------ Record excerpts

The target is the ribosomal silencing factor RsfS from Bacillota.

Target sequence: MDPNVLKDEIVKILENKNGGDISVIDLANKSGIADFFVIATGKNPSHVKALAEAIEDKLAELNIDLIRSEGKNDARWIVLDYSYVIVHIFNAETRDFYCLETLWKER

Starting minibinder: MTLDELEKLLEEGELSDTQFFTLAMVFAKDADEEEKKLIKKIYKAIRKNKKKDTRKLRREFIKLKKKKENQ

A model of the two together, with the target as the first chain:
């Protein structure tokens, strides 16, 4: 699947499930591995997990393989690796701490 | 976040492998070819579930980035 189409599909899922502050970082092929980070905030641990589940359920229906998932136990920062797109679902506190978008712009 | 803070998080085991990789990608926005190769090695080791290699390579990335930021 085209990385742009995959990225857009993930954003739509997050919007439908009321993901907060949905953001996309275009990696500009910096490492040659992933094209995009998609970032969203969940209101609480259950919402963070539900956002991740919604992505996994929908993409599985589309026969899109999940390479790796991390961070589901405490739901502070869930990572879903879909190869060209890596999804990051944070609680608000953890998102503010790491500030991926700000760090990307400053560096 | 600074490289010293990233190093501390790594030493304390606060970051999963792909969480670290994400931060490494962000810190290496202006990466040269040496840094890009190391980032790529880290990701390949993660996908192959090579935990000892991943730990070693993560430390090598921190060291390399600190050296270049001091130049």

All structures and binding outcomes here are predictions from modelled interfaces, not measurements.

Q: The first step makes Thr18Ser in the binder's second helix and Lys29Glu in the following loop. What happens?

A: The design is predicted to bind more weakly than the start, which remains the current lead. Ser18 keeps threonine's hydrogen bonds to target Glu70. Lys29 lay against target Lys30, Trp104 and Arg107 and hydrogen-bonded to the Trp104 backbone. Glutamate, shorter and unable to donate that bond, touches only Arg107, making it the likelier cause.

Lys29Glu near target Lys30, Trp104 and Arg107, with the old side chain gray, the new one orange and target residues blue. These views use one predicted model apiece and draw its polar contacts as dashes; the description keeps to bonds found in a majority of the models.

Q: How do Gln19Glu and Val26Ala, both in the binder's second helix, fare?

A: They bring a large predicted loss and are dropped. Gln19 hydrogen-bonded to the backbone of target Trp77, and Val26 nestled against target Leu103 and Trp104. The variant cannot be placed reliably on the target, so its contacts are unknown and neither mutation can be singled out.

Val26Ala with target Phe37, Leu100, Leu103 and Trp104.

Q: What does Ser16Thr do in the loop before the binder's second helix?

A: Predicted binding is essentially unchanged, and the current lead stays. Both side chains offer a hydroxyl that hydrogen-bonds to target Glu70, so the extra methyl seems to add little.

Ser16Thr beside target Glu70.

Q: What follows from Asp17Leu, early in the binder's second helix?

------------
------ Record excerpts

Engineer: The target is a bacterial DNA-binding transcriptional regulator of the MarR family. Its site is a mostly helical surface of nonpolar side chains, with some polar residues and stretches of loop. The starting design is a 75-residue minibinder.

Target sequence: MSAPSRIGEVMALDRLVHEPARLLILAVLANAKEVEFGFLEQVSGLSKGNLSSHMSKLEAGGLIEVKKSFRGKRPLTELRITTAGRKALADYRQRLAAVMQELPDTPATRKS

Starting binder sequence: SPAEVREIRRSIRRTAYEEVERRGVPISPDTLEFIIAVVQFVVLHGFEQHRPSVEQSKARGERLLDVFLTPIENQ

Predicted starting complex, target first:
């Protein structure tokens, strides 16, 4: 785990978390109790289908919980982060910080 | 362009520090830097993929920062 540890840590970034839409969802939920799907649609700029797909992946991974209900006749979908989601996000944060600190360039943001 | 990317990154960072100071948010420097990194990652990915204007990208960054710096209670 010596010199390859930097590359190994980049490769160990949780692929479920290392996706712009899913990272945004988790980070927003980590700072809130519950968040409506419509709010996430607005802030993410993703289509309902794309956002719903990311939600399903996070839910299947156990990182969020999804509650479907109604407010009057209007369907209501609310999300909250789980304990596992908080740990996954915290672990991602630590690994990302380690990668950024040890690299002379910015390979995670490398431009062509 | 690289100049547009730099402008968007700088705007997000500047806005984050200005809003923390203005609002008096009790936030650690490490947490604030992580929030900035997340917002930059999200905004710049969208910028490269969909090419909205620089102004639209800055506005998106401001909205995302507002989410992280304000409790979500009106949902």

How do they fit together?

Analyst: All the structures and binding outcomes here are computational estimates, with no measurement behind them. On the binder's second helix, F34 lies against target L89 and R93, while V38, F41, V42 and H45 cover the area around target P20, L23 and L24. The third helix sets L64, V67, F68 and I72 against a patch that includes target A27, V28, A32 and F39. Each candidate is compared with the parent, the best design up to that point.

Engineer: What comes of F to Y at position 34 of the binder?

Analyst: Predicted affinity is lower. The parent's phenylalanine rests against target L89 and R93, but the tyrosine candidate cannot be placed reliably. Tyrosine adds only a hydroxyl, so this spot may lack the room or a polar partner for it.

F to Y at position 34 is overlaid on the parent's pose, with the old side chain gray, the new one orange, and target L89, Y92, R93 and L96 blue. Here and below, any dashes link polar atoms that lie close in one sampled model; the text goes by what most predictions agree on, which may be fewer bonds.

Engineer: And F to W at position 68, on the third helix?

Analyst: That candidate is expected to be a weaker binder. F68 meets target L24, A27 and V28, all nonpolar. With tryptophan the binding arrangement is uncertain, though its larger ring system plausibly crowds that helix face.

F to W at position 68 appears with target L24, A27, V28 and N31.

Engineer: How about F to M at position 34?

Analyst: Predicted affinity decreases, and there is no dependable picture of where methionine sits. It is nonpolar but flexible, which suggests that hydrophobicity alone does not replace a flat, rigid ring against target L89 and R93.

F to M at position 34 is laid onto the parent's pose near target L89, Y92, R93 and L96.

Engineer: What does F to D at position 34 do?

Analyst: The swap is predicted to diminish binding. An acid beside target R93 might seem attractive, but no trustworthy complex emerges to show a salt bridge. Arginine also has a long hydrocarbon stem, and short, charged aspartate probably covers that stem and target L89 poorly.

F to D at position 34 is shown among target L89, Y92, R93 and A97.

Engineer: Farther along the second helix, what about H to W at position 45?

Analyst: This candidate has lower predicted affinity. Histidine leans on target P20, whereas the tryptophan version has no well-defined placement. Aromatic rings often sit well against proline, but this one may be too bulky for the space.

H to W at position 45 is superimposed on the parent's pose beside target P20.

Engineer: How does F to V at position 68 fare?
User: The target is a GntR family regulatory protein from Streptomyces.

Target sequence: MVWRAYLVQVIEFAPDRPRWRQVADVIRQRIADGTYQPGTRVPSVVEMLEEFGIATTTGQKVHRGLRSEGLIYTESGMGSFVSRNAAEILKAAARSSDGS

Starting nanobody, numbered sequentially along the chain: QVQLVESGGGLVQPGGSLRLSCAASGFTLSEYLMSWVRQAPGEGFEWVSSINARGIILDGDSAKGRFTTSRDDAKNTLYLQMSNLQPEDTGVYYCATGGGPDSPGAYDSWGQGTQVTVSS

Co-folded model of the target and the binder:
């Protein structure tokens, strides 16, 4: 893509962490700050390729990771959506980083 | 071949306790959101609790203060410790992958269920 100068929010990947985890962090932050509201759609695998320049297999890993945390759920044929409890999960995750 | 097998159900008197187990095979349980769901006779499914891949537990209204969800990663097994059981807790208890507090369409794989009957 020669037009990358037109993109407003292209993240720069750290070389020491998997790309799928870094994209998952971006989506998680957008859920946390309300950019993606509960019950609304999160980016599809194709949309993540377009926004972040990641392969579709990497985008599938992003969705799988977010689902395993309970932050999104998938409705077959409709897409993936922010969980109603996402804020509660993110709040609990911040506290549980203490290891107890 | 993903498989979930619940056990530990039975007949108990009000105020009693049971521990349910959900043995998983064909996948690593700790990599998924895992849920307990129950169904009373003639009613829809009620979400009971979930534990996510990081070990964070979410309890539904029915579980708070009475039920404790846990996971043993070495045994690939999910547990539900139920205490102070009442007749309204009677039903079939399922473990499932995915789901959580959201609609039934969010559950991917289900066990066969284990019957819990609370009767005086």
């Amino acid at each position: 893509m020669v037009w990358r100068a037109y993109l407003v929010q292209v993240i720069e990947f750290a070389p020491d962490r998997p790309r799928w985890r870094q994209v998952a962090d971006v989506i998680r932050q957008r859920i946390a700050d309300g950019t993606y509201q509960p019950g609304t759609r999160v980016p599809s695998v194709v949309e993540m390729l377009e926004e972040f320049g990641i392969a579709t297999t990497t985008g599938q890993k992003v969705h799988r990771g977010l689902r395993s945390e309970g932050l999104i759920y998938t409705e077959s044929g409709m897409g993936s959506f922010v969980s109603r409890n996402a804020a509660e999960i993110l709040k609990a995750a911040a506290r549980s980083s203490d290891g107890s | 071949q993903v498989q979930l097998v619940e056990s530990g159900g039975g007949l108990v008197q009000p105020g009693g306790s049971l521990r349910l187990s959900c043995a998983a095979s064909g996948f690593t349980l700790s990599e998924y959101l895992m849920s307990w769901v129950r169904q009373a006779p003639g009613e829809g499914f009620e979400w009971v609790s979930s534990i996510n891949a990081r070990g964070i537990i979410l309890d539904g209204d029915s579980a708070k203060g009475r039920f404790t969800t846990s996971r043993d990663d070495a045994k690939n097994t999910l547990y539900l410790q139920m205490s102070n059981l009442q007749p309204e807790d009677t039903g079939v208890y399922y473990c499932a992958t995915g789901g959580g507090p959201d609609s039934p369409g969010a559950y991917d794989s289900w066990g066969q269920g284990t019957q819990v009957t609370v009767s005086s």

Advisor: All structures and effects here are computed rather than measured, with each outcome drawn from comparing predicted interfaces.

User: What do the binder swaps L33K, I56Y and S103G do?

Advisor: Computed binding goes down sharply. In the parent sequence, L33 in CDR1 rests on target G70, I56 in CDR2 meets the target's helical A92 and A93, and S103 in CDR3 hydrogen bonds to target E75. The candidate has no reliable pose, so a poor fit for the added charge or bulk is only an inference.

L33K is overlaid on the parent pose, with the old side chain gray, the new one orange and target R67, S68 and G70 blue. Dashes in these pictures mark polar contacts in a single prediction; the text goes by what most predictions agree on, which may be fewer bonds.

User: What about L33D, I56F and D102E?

------------

Exercise goal: Show the lines of the data that hold the word "together".

Exercise answer:
A model of the two together, with the target as the first chain:
How do they fit together?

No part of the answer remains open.